What to produce: Copy each line below that contains "domain".

----

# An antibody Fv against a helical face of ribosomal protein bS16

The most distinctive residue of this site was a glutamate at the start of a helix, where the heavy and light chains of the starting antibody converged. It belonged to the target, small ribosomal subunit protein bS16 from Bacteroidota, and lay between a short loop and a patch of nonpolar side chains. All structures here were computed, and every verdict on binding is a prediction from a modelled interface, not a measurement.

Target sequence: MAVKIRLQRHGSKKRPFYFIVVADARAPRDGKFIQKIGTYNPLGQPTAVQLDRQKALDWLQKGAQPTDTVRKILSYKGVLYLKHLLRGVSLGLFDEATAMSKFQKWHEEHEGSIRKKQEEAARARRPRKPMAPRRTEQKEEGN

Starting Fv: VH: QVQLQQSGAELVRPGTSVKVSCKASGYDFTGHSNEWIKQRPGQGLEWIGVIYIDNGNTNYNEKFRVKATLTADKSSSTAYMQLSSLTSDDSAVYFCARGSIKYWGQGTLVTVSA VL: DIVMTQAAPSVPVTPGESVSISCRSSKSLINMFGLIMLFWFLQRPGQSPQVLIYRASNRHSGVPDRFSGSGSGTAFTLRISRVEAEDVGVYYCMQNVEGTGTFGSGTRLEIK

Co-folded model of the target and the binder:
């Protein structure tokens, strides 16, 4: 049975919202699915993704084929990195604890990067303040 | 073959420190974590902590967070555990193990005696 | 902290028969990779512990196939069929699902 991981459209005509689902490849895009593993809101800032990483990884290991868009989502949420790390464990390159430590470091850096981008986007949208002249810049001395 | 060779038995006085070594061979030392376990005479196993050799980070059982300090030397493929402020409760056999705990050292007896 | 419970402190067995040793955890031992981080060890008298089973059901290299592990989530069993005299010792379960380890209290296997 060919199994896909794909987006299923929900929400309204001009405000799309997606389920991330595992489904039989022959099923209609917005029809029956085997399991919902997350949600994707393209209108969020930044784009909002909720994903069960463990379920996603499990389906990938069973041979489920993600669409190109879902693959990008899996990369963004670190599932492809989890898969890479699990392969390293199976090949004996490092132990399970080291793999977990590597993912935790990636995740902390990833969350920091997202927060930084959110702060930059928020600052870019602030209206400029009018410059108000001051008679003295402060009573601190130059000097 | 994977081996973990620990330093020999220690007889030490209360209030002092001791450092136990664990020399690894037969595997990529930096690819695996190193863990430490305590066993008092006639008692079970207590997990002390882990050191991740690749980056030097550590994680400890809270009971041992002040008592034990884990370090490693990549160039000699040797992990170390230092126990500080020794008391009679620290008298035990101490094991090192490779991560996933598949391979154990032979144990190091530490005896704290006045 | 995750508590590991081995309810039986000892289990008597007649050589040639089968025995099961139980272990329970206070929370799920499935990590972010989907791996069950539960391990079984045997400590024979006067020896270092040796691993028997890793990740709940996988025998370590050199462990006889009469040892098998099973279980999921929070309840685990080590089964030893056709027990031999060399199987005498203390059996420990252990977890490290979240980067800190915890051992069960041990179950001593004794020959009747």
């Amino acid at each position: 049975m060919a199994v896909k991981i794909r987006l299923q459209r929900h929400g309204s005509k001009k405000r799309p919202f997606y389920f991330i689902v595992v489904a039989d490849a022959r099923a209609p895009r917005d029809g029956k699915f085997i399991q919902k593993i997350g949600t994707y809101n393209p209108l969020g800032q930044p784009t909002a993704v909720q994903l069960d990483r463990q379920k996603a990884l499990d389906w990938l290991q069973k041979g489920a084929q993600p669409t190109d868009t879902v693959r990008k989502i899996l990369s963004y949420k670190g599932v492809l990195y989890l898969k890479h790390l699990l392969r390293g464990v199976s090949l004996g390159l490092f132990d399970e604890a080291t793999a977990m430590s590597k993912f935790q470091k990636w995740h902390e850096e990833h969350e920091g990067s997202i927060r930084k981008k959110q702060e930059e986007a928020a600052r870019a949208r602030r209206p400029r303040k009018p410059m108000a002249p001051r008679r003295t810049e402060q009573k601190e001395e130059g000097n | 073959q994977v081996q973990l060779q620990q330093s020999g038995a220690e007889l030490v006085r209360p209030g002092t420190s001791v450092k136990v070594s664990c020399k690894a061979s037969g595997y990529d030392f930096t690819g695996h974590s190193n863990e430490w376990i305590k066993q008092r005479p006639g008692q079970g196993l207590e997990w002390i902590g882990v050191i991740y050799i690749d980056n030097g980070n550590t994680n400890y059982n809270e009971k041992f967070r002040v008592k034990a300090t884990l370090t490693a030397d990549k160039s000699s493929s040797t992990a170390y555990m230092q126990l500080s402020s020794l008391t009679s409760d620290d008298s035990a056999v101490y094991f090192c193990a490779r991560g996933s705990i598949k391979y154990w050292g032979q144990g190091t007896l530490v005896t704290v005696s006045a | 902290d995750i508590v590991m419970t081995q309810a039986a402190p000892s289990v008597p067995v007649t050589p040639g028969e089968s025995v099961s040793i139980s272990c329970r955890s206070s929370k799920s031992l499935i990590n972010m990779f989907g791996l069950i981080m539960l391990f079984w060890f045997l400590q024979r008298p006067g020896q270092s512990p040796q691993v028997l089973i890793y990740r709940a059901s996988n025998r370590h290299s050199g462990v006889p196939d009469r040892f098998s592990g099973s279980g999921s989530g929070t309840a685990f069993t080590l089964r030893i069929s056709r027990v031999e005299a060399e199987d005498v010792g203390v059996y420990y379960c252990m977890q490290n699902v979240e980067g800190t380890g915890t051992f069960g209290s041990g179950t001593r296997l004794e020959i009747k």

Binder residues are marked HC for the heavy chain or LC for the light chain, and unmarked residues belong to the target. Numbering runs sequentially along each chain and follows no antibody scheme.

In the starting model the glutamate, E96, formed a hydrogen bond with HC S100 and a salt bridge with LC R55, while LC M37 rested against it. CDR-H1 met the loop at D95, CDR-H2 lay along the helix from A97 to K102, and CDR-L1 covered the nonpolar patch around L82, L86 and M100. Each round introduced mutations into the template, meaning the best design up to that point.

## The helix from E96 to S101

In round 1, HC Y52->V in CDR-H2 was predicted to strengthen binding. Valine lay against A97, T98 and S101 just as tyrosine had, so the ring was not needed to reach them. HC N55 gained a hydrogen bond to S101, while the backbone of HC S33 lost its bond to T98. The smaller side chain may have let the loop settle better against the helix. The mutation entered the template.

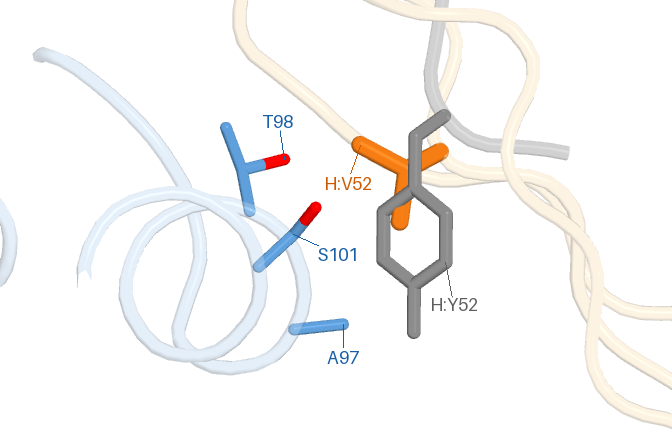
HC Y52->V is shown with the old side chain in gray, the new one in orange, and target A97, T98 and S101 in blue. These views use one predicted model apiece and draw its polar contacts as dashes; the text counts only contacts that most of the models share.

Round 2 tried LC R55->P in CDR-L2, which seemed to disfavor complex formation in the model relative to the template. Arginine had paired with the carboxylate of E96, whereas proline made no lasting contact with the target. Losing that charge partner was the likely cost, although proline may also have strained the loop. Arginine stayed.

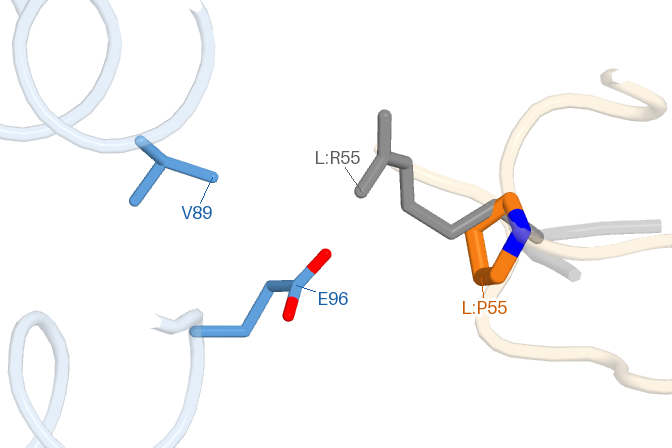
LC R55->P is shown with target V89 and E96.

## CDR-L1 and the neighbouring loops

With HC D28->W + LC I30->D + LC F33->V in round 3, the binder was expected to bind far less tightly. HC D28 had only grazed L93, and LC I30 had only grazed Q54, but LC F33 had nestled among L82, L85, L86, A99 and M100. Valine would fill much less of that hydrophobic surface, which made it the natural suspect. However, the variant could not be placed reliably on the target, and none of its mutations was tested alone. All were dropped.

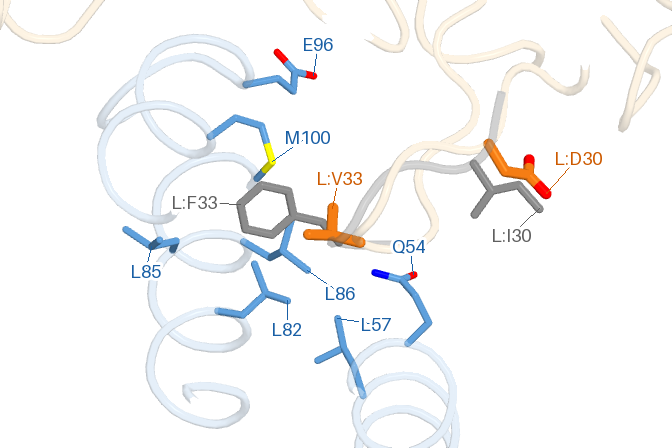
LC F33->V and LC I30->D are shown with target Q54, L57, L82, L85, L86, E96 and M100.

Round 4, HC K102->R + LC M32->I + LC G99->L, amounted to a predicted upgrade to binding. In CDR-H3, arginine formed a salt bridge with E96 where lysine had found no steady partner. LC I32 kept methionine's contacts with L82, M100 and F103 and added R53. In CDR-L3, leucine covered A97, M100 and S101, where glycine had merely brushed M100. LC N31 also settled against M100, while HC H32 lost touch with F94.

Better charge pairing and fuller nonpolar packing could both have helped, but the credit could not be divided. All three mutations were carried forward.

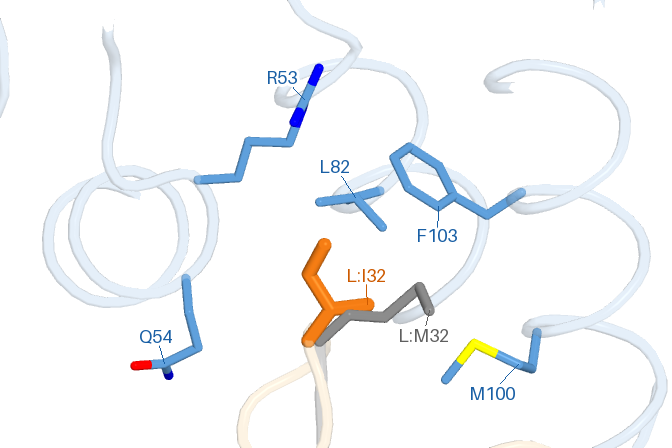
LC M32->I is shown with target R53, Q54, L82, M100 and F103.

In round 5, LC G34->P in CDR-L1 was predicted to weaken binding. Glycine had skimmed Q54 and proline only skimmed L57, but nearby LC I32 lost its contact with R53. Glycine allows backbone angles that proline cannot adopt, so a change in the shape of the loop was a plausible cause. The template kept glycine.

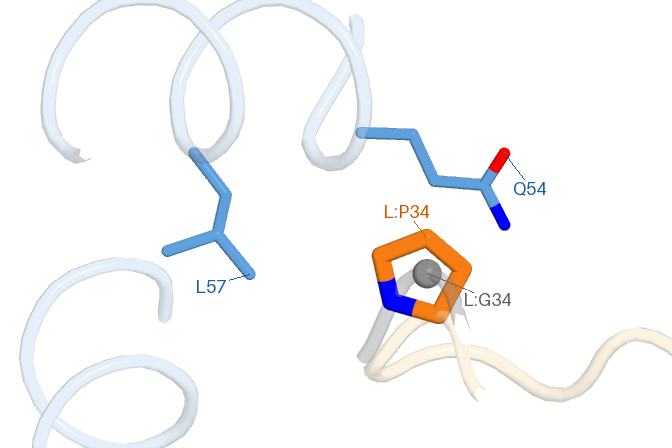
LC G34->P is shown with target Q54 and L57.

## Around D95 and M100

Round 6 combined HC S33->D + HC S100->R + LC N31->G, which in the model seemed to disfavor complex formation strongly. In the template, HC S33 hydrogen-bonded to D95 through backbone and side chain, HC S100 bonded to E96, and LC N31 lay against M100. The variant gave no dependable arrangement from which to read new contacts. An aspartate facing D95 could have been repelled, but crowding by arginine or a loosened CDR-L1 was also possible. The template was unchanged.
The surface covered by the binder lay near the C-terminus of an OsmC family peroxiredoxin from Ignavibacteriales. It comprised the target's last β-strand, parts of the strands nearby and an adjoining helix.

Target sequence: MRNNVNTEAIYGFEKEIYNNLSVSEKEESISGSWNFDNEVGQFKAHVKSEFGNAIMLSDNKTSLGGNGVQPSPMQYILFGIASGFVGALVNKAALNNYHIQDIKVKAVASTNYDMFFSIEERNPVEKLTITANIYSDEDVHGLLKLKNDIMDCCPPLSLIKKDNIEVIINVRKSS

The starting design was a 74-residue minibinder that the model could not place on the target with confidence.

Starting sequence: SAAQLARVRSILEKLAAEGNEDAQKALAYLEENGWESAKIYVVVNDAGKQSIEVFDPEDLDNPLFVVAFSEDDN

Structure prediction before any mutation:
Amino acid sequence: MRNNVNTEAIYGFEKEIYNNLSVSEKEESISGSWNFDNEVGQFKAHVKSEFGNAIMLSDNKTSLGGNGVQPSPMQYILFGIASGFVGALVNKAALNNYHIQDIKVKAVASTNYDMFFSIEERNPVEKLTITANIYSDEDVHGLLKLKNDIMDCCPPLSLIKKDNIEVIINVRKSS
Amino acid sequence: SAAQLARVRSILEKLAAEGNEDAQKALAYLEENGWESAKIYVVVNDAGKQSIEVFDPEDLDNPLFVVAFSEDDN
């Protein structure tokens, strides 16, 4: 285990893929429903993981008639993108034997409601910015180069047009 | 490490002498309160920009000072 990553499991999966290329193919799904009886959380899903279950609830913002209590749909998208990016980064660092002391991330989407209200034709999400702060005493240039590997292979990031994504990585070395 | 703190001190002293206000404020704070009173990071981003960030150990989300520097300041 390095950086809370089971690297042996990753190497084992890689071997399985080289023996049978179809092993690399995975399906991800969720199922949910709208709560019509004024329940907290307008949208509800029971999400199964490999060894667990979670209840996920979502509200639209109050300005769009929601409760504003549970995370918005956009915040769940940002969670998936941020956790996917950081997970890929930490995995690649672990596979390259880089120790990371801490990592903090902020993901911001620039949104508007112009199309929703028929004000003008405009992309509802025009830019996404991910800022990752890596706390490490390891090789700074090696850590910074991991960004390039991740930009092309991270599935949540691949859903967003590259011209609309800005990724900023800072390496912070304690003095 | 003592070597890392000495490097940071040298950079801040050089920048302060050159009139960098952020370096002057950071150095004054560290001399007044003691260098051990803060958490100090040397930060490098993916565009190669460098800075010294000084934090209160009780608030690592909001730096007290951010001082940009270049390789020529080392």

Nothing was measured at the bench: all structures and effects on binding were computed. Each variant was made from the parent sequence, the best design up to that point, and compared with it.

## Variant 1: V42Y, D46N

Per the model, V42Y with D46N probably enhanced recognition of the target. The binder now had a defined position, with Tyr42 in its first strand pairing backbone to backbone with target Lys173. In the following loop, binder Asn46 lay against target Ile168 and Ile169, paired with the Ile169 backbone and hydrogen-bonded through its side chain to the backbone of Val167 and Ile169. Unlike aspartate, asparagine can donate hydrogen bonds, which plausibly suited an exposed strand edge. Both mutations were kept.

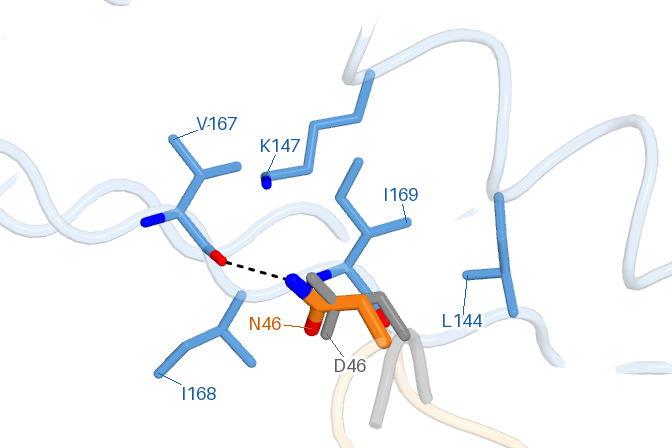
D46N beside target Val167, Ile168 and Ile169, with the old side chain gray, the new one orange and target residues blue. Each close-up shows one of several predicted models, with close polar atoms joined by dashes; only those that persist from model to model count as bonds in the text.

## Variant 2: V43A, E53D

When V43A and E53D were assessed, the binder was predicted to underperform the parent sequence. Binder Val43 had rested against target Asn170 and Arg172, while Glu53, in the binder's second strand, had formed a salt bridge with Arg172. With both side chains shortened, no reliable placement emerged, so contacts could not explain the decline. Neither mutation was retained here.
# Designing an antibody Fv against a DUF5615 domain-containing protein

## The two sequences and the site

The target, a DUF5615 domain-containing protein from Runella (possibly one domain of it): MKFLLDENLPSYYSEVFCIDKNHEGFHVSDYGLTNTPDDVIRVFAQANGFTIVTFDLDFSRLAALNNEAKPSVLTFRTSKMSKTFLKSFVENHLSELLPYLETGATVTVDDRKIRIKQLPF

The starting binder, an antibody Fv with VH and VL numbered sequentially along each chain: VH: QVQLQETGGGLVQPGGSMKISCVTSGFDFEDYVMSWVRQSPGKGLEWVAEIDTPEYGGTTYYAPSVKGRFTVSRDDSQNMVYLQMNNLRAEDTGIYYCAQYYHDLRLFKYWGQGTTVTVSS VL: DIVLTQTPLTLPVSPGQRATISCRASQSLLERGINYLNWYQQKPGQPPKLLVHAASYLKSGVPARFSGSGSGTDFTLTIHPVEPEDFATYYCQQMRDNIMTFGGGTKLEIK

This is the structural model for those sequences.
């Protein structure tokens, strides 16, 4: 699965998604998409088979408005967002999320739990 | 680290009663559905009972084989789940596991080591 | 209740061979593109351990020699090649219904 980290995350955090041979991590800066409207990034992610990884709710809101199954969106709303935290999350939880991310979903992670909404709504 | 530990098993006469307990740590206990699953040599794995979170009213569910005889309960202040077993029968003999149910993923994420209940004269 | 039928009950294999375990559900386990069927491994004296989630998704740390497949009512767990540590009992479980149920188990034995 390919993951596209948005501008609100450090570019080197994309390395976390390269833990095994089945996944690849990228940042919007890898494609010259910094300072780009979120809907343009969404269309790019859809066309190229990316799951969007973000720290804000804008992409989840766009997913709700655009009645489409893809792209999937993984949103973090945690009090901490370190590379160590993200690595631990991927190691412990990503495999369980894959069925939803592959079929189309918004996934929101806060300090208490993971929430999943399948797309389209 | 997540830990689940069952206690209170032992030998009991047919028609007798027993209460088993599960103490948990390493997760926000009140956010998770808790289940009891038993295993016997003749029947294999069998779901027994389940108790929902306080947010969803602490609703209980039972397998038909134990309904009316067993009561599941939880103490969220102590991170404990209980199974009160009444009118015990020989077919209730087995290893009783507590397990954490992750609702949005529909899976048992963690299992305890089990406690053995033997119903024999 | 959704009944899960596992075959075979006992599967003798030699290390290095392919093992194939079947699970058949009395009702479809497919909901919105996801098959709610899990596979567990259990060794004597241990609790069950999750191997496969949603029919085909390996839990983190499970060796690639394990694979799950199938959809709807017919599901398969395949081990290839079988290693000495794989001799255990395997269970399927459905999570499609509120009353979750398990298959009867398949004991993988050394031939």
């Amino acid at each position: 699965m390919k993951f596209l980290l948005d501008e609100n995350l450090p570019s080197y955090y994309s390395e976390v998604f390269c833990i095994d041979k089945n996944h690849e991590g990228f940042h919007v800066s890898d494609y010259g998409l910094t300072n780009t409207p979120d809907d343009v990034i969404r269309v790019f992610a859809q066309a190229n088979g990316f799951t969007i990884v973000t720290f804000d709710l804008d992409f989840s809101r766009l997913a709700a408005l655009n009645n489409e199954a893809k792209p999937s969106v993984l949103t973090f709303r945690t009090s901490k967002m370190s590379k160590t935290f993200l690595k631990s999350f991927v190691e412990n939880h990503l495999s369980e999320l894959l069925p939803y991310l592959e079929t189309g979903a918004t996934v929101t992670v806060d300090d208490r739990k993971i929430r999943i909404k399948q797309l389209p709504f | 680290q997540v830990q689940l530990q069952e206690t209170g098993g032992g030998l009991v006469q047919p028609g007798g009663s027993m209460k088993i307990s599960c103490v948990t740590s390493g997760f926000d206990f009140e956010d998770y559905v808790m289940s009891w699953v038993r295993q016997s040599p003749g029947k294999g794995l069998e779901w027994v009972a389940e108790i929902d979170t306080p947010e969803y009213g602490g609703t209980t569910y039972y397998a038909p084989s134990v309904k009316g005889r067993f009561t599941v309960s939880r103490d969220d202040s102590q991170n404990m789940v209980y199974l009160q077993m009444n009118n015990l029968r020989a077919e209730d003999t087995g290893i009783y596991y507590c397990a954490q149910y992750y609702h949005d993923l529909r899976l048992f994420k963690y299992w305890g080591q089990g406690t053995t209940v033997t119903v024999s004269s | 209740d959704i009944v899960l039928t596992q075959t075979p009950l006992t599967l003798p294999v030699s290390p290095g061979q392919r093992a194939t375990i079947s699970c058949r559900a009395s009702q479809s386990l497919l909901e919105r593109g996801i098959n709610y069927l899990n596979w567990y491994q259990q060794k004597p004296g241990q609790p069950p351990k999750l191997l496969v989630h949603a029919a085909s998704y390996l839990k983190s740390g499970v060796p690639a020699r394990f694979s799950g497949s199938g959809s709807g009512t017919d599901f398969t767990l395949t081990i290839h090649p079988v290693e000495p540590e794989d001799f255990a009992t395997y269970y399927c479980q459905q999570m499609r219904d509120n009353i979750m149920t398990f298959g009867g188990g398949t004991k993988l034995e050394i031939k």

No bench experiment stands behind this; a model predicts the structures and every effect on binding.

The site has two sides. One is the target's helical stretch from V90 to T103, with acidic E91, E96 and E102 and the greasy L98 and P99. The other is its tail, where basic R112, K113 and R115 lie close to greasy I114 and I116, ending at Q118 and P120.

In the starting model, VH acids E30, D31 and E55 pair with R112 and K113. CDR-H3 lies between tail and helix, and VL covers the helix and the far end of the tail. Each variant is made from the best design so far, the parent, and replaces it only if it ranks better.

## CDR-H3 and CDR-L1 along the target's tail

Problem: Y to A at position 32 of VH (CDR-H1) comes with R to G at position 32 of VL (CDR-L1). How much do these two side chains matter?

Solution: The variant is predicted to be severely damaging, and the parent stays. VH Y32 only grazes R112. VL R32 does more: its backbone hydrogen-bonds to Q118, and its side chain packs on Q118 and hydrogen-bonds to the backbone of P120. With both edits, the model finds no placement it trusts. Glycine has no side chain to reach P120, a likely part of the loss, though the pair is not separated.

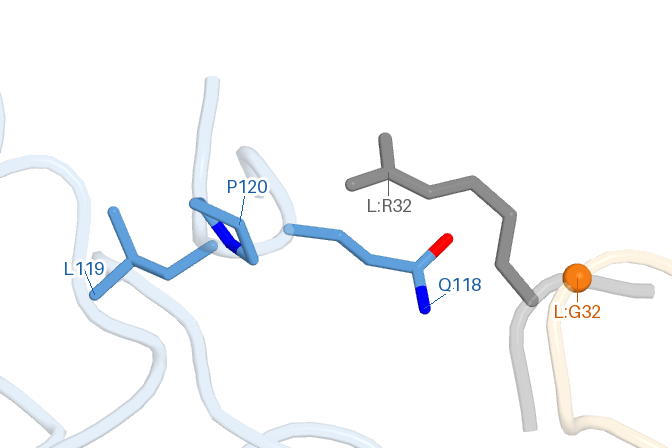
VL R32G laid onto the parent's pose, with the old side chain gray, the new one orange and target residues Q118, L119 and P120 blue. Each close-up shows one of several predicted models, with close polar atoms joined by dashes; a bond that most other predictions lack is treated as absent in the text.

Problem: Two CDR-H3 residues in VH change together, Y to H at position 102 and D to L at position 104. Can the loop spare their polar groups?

----

Answer below:
# Designing an antibody Fv against a DUF5615 domain-containing protein
The target, a DUF5615 domain-containing protein from Runella (possibly one domain of it): MKFLLDENLPSYYSEVFCIDKNHEGFHVSDYGLTNTPDDVIRVFAQANGFTIVTFDLDFSRLAALNNEAKPSVLTFRTSKMSKTFLKSFVENHLSELLPYLETGATVTVDDRKIRIKQLPF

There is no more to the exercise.